_AIM OF THE EXERCISE:_ In your copy, the records appear word for word and the pictures do not appear at all.

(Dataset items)

-=-=-

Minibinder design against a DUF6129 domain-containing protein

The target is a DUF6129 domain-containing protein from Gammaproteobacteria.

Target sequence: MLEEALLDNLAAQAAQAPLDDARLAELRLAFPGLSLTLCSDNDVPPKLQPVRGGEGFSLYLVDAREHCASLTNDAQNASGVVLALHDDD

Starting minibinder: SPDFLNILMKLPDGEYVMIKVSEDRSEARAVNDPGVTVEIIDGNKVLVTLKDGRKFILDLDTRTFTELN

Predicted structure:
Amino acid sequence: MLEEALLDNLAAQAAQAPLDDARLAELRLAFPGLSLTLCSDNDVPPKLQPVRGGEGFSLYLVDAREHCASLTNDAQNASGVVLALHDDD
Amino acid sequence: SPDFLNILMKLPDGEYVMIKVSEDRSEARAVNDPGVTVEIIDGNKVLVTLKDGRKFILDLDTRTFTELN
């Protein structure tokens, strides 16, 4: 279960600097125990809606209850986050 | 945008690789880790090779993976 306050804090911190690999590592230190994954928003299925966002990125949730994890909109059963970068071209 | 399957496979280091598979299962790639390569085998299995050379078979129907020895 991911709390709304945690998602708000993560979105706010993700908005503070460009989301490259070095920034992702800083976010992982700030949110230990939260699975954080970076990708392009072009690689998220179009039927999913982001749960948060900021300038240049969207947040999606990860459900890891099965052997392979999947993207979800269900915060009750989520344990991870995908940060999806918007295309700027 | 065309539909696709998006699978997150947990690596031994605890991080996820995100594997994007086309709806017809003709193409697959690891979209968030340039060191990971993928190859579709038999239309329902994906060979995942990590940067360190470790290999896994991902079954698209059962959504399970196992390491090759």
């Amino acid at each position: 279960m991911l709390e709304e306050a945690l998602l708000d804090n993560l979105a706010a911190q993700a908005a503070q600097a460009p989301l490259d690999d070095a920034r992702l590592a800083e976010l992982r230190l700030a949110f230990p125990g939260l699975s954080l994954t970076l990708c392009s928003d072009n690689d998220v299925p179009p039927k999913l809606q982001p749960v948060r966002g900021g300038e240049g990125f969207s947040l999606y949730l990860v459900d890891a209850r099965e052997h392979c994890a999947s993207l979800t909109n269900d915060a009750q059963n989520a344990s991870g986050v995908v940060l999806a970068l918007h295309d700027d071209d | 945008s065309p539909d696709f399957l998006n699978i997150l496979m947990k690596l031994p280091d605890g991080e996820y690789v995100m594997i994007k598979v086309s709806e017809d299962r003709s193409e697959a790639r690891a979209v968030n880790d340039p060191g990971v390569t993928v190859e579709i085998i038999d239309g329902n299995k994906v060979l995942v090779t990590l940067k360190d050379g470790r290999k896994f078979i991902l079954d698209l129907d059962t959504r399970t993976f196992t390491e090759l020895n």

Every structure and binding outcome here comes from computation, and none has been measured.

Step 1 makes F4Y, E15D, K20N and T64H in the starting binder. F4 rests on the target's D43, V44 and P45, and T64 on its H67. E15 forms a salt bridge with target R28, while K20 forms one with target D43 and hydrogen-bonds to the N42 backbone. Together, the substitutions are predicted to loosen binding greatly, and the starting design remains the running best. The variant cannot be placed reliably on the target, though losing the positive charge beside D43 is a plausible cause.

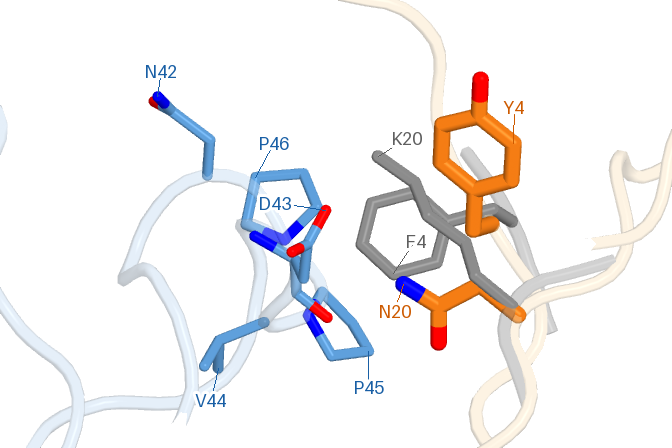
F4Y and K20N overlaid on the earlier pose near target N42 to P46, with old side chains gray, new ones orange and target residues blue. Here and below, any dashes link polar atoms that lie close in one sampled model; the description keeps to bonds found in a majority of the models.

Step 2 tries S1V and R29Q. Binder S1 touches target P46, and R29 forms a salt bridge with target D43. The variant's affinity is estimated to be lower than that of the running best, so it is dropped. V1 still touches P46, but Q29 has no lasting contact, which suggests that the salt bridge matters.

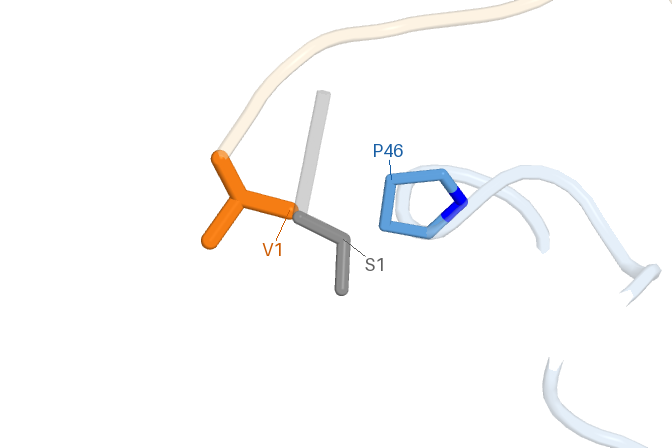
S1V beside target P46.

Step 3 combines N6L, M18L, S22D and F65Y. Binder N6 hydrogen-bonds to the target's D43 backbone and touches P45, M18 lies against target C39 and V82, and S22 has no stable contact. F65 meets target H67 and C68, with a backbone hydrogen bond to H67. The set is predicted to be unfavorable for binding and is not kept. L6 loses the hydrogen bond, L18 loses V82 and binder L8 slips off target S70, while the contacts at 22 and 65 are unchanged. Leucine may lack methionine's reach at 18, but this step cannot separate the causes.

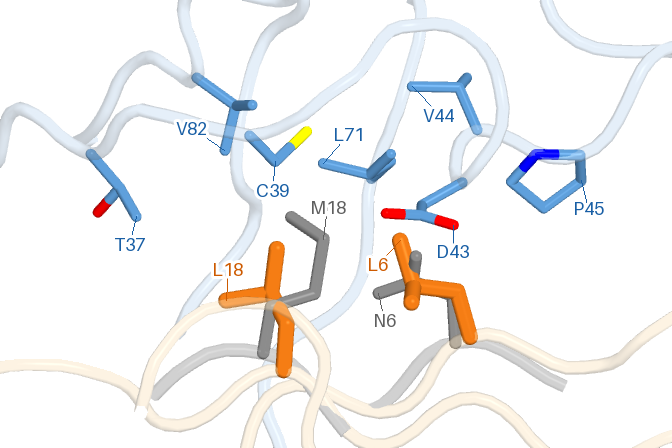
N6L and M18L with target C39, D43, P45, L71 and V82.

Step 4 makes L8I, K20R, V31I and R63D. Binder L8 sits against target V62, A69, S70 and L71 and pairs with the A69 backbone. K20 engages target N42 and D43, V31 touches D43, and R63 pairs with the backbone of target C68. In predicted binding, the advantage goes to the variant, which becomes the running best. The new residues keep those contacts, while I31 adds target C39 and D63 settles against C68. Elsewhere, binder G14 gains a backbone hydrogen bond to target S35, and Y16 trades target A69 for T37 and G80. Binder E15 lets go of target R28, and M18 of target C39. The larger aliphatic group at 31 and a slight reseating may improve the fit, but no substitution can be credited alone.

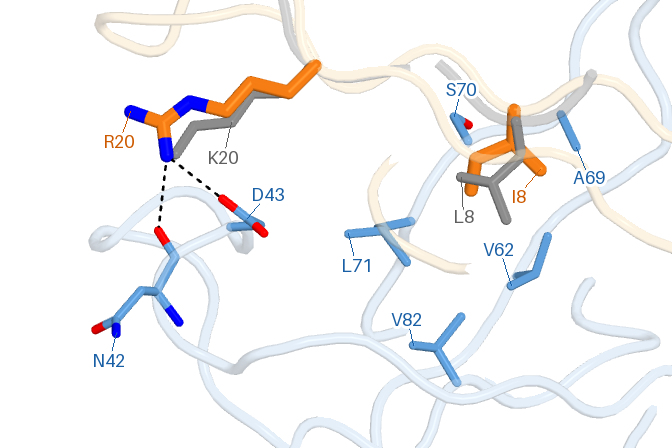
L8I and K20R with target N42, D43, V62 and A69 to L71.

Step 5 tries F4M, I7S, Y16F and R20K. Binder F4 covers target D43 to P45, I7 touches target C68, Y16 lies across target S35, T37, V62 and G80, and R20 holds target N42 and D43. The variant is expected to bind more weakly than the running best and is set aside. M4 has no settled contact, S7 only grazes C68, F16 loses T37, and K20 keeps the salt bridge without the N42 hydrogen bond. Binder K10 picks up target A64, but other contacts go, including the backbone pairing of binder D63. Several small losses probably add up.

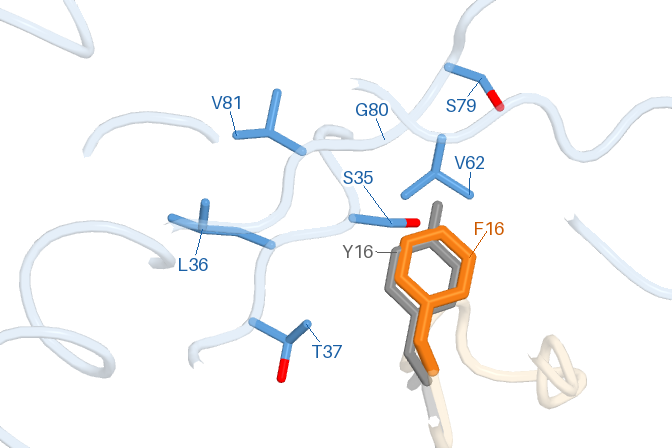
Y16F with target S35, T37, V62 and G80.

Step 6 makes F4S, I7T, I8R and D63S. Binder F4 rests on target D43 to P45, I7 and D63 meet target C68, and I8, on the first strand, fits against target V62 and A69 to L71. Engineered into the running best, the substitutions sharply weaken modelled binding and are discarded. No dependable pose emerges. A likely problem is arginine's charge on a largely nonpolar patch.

-=-=-

_SOLUTION:_
Minibinder design against a DUF6129 domain-containing protein

The target is a DUF6129 domain-containing protein from Gammaproteobacteria.

Target sequence: MLEEALLDNLAAQAAQAPLDDARLAELRLAFPGLSLTLCSDNDVPPKLQPVRGGEGFSLYLVDAREHCASLTNDAQNASGVVLALHDDD

Starting minibinder: SPDFLNILMKLPDGEYVMIKVSEDRSEARAVNDPGVTVEIIDGNKVLVTLKDGRKFILDLDTRTFTELN

Predicted structure:
Amino acid sequence: MLEEALLDNLAAQAAQAPLDDARLAELRLAFPGLSLTLCSDNDVPPKLQPVRGGEGFSLYLVDAREHCASLTNDAQNASGVVLALHDDD
Amino acid sequence: SPDFLNILMKLPDGEYVMIKVSEDRSEARAVNDPGVTVEIIDGNKVLVTLKDGRKFILDLDTRTFTELN
């Protein structure tokens, strides 16, 4: 279960600097125990809606209850986050 | 945008690789880790090779993976 306050804090911190690999590592230190994954928003299925966002990125949730994890909109059963970068071209 | 399957496979280091598979299962790639390569085998299995050379078979129907020895 991911709390709304945690998602708000993560979105706010993700908005503070460009989301490259070095920034992702800083976010992982700030949110230990939260699975954080970076990708392009072009690689998220179009039927999913982001749960948060900021300038240049969207947040999606990860459900890891099965052997392979999947993207979800269900915060009750989520344990991870995908940060999806918007295309700027 | 065309539909696709998006699978997150947990690596031994605890991080996820995100594997994007086309709806017809003709193409697959690891979209968030340039060191990971993928190859579709038999239309329902994906060979995942990590940067360190470790290999896994991902079954698209059962959504399970196992390491090759």
């Amino acid at each position: 279960m991911l709390e709304e306050a945690l998602l708000d804090n993560l979105a706010a911190q993700a908005a503070q600097a460009p989301l490259d690999d070095a920034r992702l590592a800083e976010l992982r230190l700030a949110f230990p125990g939260l699975s954080l994954t970076l990708c392009s928003d072009n690689d998220v299925p179009p039927k999913l809606q982001p749960v948060r966002g900021g300038e240049g990125f969207s947040l999606y949730l990860v459900d890891a209850r099965e052997h392979c994890a999947s993207l979800t909109n269900d915060a009750q059963n989520a344990s991870g986050v995908v940060l999806a970068l918007h295309d700027d071209d | 945008s065309p539909d696709f399957l998006n699978i997150l496979m947990k690596l031994p280091d605890g991080e996820y690789v995100m594997i994007k598979v086309s709806e017809d299962r003709s193409e697959a790639r690891a979209v968030n880790d340039p060191g990971v390569t993928v190859e579709i085998i038999d239309g329902n299995k994906v060979l995942v090779t990590l940067k360190d050379g470790r290999k896994f078979i991902l079954d698209l129907d059962t959504r399970t993976f196992t390491e090759l020895n």

Every structure and binding outcome here comes from computation, and none has been measured.

Step 1 makes F4Y, E15D, K20N and T64H in the starting binder. F4 rests on the target's D43, V44 and P45, and T64 on its H67. E15 forms a salt bridge with target R28, while K20 forms one with target D43 and hydrogen-bonds to the N42 backbone. Together, the substitutions are predicted to loosen binding greatly, and the starting design remains the running best. The variant cannot be placed reliably on the target, though losing the positive charge beside D43 is a plausible cause.

F4Y and K20N overlaid on the earlier pose near target N42 to P46, with old side chains gray, new ones orange and target residues blue. Here and below, any dashes link polar atoms that lie close in one sampled model; the description keeps to bonds found in a majority of the models.

Step 2 tries S1V and R29Q. Binder S1 touches target P46, and R29 forms a salt bridge with target D43. The variant's affinity is estimated to be lower than that of the running best, so it is dropped. V1 still touches P46, but Q29 has no lasting contact, which suggests that the salt bridge matters.

S1V beside target P46.

Step 3 combines N6L, M18L, S22D and F65Y. Binder N6 hydrogen-bonds to the target's D43 backbone and touches P45, M18 lies against target C39 and V82, and S22 has no stable contact. F65 meets target H67 and C68, with a backbone hydrogen bond to H67. The set is predicted to be unfavorable for binding and is not kept. L6 loses the hydrogen bond, L18 loses V82 and binder L8 slips off target S70, while the contacts at 22 and 65 are unchanged. Leucine may lack methionine's reach at 18, but this step cannot separate the causes.

N6L and M18L with target C39, D43, P45, L71 and V82.

Step 4 makes L8I, K20R, V31I and R63D. Binder L8 sits against target V62, A69, S70 and L71 and pairs with the A69 backbone. K20 engages target N42 and D43, V31 touches D43, and R63 pairs with the backbone of target C68. In predicted binding, the advantage goes to the variant, which becomes the running best. The new residues keep those contacts, while I31 adds target C39 and D63 settles against C68. Elsewhere, binder G14 gains a backbone hydrogen bond to target S35, and Y16 trades target A69 for T37 and G80. Binder E15 lets go of target R28, and M18 of target C39. The larger aliphatic group at 31 and a slight reseating may improve the fit, but no substitution can be credited alone.

L8I and K20R with target N42, D43, V62 and A69 to L71.

Step 5 tries F4M, I7S, Y16F and R20K. Binder F4 covers target D43 to P45, I7 touches target C68, Y16 lies across target S35, T37, V62 and G80, and R20 holds target N42 and D43. The variant is expected to bind more weakly than the running best and is set aside. M4 has no settled contact, S7 only grazes C68, F16 loses T37, and K20 keeps the salt bridge without the N42 hydrogen bond. Binder K10 picks up target A64, but other contacts go, including the backbone pairing of binder D63. Several small losses probably add up.

Y16F with target S35, T37, V62 and G80.

Step 6 makes F4S, I7T, I8R and D63S. Binder F4 rests on target D43 to P45, I7 and D63 meet target C68, and I8, on the first strand, fits against target V62 and A69 to L71. Engineered into the running best, the substitutions sharply weaken modelled binding and are discarded. No dependable pose emerges. A likely problem is arginine's charge on a largely nonpolar patch.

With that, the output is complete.